Oil Prices Break $71 to 2009 High

New York, NY, June 10, 2009--The price of oil rose above $71 a barrel Wednesday to reach a 2009 high, as investors poured money into crude markets to protect themselves against the inflation risks posed by a weakening U.S. dollar.

Oil, which typically trades inversely to the dollar, has more than doubled in price in three months as traders also cheered news showing the worst of a severe U.S. recession is likely over. They brushed off data -- such as a 9.4 percent U.S. unemployment rate in May -- that suggest crude demand will remain weak. Even growing inventories have not checked crude's stellar rise.

Benchmark crude for July delivery was up $1.35 at $71.36 a barrel by noon in European electronic trading on the New York Mercantile Exchange. On Tuesday, it jumped $1.92 to close at $70.01.
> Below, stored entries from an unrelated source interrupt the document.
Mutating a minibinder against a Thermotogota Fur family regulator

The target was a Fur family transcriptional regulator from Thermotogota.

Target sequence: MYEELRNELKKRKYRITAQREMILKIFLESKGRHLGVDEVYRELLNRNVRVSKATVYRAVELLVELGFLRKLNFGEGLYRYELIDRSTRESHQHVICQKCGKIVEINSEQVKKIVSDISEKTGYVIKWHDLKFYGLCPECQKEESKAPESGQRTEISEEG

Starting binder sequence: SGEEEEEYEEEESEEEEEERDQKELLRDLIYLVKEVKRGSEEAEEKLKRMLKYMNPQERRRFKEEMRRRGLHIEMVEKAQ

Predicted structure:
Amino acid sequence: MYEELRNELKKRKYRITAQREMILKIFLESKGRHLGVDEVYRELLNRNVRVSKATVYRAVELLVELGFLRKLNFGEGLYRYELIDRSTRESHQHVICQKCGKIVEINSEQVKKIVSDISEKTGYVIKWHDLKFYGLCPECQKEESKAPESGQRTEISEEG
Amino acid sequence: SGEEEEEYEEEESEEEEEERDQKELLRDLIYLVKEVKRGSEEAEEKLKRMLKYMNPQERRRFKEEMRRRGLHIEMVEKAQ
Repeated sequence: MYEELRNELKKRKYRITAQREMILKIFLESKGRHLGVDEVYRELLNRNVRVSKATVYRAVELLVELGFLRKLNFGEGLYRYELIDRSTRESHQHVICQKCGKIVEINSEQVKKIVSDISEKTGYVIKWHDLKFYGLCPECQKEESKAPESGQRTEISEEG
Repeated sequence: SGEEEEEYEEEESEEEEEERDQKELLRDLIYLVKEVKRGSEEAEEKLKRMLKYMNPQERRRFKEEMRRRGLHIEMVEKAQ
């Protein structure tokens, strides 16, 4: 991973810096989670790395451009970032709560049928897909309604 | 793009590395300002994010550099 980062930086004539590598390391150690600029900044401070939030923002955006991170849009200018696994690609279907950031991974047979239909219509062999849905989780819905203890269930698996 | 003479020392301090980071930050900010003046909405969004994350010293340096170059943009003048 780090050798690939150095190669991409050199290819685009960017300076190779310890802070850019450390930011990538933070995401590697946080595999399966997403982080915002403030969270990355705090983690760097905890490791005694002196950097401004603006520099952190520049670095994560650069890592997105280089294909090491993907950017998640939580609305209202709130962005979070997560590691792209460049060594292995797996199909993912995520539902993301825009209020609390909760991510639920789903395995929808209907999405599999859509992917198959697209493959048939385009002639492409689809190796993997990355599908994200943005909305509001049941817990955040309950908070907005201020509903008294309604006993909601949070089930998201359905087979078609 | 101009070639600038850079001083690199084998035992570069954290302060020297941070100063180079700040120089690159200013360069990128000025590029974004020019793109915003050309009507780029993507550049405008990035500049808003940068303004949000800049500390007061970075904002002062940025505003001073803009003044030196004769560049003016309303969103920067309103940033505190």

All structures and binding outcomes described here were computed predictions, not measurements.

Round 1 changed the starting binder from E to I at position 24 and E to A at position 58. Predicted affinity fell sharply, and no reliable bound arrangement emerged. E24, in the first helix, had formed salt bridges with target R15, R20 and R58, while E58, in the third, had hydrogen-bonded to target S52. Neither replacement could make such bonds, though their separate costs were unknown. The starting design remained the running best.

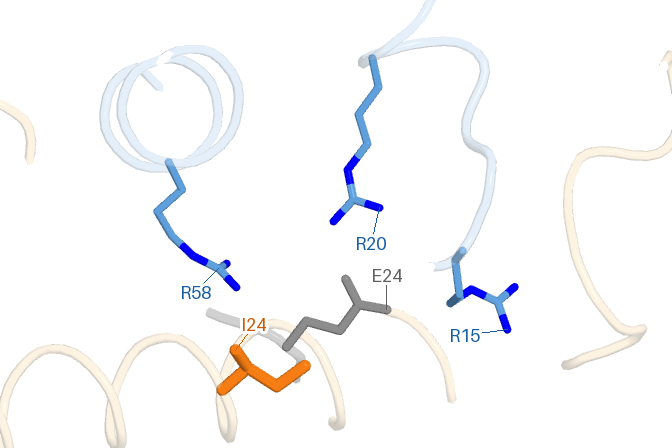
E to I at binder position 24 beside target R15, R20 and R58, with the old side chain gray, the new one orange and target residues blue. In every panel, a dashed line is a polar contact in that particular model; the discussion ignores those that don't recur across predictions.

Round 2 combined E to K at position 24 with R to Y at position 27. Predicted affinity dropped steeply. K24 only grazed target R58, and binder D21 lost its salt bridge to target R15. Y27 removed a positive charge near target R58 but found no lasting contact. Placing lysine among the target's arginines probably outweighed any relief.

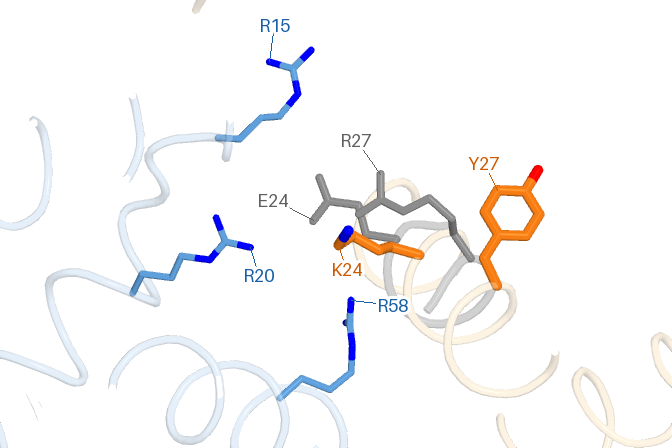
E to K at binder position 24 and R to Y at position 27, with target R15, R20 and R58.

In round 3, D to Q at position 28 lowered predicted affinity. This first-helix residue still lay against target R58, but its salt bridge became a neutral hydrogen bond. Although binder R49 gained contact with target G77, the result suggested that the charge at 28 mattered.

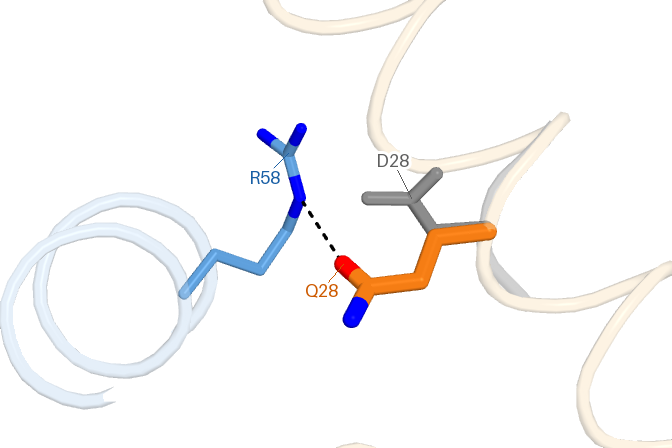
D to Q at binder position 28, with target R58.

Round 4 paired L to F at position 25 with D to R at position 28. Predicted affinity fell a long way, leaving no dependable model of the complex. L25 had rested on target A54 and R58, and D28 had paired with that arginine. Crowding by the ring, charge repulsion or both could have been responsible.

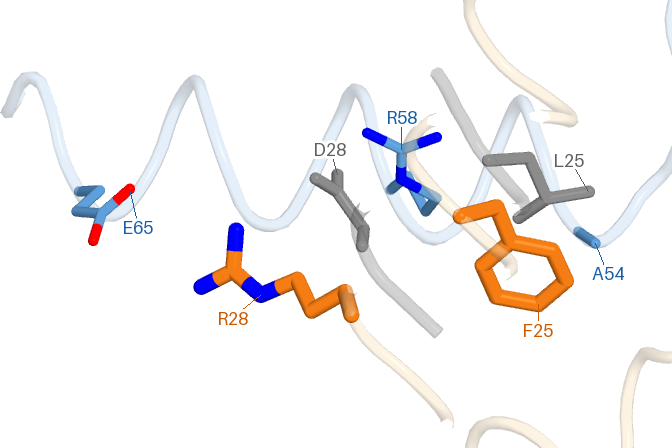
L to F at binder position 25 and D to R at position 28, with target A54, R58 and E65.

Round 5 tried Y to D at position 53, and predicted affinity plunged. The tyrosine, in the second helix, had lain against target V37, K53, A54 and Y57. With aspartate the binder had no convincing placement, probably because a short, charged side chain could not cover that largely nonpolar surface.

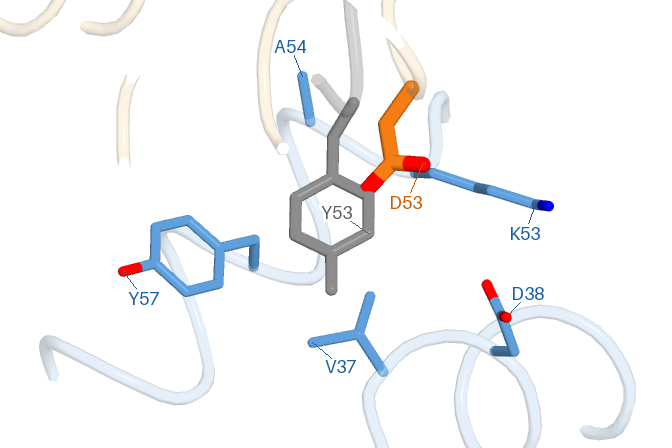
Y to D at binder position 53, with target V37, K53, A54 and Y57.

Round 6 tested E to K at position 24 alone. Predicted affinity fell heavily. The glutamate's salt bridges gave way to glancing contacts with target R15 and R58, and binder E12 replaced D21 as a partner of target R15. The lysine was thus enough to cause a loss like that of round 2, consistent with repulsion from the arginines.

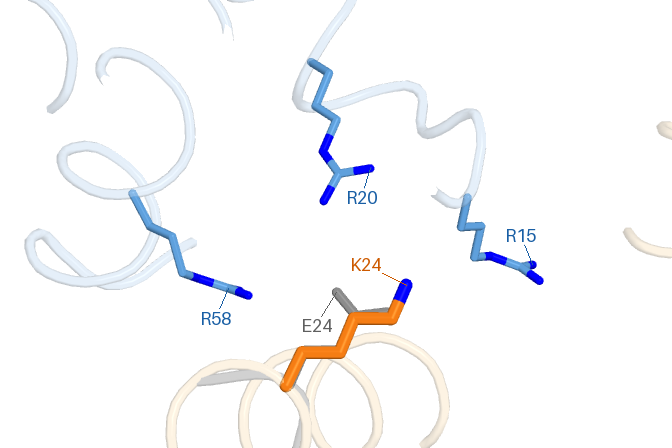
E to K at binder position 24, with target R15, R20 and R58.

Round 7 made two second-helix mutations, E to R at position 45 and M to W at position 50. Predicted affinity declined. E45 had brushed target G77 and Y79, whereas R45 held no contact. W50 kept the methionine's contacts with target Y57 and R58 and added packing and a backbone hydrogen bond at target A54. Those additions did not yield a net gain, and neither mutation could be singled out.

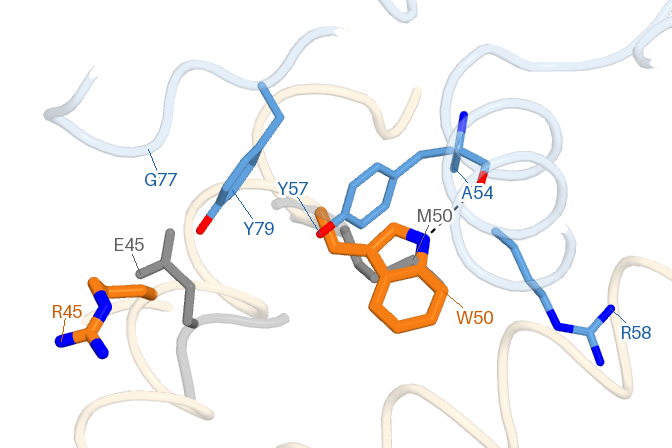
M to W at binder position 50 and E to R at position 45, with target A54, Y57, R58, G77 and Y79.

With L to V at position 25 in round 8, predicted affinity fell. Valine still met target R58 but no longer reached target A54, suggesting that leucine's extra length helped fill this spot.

The Energy Department's Energy Information Administration said Tuesday that crude prices will likely average $67 a barrel in the second half of 2009, about $16 higher than the first six months of the year. A month ago, the EIA's price-per-barrel forecast for the second half of 2009 was $55.

The Energy Department also said global consumption of oil, which has fallen by nearly 2 million barrels per day this year, will begin to rebound in 2010 as the economy recovers.